NASCAR will formally announce the sale Wednesday morning at 10 a.m. The details of new sports car series, which should start racing in 2014, will also be announced.

Both premier series—Grand Am’s Rolex series and the ALMS—have been struggling financially. Grand Am survives because of NASCAR subsidies, and ALMS has been steadily declining in profitability. Rolex had better TV numbers (due to NASCARs’ purchase of time on Speed-TV) while ALMS had more fans but did not have a live TV presence after 2010.

The hope is that the purchase will bring together all sports car fans, teams, and sponsors into a single profitable and popular series.

No firm details have been released, but several sources, including nationalspeedsportnews.com indicate that the new series will feature Grand Am’s Daytona Prototypes as the top class, with drastically slowed ALMS LMP2 prototypes included. ALMS’s GTE class will transfer unchanged, and Grand Am’s much slower GT class will be opened up to ballasted and restricted FIA GT3 cars and ALMS GTC Porsches.

This class structure is designed to keep the DP class, which has about ten participants, plus the four or so P2 teams, along with the ALMS GTE class which provides what is generally considered the best road-racing on the planet right now, while still retaining the two dozen or so Grand Am GT teams and allowing others to join.

The deal reportedly includes the rights to the ALMS and IMSA names, all of ALMS founder Dr. Don Panoz’s hotel properties, and the rights to the lease of Sebring International Raceway and outright ownership of the Road Atlanta track.

One of the prime points of interest is whether or not the new series will conform to international sports car specifications. One of the big draws of ALMS was that its cars met the ACO rules for participation at the Le Mans 24-hour race. This meant ALMS teams could race in the world’s most important sports car race, and that cars from other ACO series could race in ALMS events.

For years the Sebring 12-Hour and Petit le Mans ten-hour races attracted the biggest international teams, and therefore attracted huge hordes of fans, while some teams stayed in ALMS because it gave them the opportunity to race at Le Mans, which is essentially the Super Bowl of sports car racing.

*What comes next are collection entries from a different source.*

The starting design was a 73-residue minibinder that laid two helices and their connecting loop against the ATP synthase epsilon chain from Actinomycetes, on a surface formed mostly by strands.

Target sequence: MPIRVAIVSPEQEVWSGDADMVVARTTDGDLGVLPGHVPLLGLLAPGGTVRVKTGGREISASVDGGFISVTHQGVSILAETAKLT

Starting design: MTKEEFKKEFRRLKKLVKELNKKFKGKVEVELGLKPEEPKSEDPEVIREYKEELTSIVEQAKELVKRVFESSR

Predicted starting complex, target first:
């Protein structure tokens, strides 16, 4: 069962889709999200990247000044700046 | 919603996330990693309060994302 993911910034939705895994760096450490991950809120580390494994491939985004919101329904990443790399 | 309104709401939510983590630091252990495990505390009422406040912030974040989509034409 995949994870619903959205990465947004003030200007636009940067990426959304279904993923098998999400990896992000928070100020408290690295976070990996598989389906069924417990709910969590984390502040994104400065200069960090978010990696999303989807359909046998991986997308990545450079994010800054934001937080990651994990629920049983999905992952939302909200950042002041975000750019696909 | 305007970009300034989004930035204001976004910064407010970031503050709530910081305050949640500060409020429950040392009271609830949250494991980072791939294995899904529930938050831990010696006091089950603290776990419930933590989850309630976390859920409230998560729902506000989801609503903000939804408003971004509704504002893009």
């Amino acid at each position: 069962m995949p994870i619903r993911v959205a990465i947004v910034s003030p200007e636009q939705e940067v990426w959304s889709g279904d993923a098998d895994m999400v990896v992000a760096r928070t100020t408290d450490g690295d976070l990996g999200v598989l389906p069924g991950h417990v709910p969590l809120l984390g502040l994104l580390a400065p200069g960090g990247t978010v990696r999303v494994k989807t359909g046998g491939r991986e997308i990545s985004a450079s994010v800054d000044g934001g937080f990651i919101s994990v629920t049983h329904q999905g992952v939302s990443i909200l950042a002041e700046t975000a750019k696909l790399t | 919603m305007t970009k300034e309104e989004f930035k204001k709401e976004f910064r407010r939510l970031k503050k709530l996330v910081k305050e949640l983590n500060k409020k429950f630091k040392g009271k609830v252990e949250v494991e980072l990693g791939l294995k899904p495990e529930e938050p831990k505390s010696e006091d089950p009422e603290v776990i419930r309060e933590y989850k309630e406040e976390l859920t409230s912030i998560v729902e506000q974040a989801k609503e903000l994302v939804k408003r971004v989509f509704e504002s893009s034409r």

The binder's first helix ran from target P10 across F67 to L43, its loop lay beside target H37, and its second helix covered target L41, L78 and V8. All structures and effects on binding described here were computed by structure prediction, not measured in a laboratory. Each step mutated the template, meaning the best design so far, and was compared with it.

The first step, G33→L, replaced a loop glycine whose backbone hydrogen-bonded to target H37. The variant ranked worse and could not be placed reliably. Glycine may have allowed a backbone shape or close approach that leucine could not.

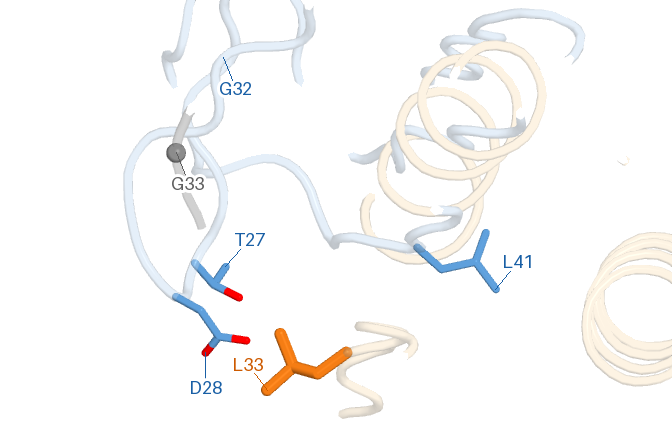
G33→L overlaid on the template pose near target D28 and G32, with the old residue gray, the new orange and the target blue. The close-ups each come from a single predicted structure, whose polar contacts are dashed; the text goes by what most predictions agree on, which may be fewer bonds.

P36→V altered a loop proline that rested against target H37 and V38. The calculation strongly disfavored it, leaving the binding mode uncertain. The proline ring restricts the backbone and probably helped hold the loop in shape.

Best information seems to be that the international connection will be abandoned when the current contract ends after 2013.

While all this is based on nothing but leaks from insiders who are unwilling to disclose much before the official announcement, some things are certain: ALMS will be absorbed into the Grand Am Rolex series in 2014, and the fastest ALMS classes will be eliminated or drastically slowed to fit into the new framework, and the new series will operate strictly in North America to its own rules, unrelated to the worldwide sports car community.

Some insiders speculate that an entirely new fastest class will be created in 2015, to replace the DP and P2 cars which will then be at least three years old. This new class might be defined in conjunction with the ACO/FIA international rules, but at this point that is pure—though hopeful—speculation.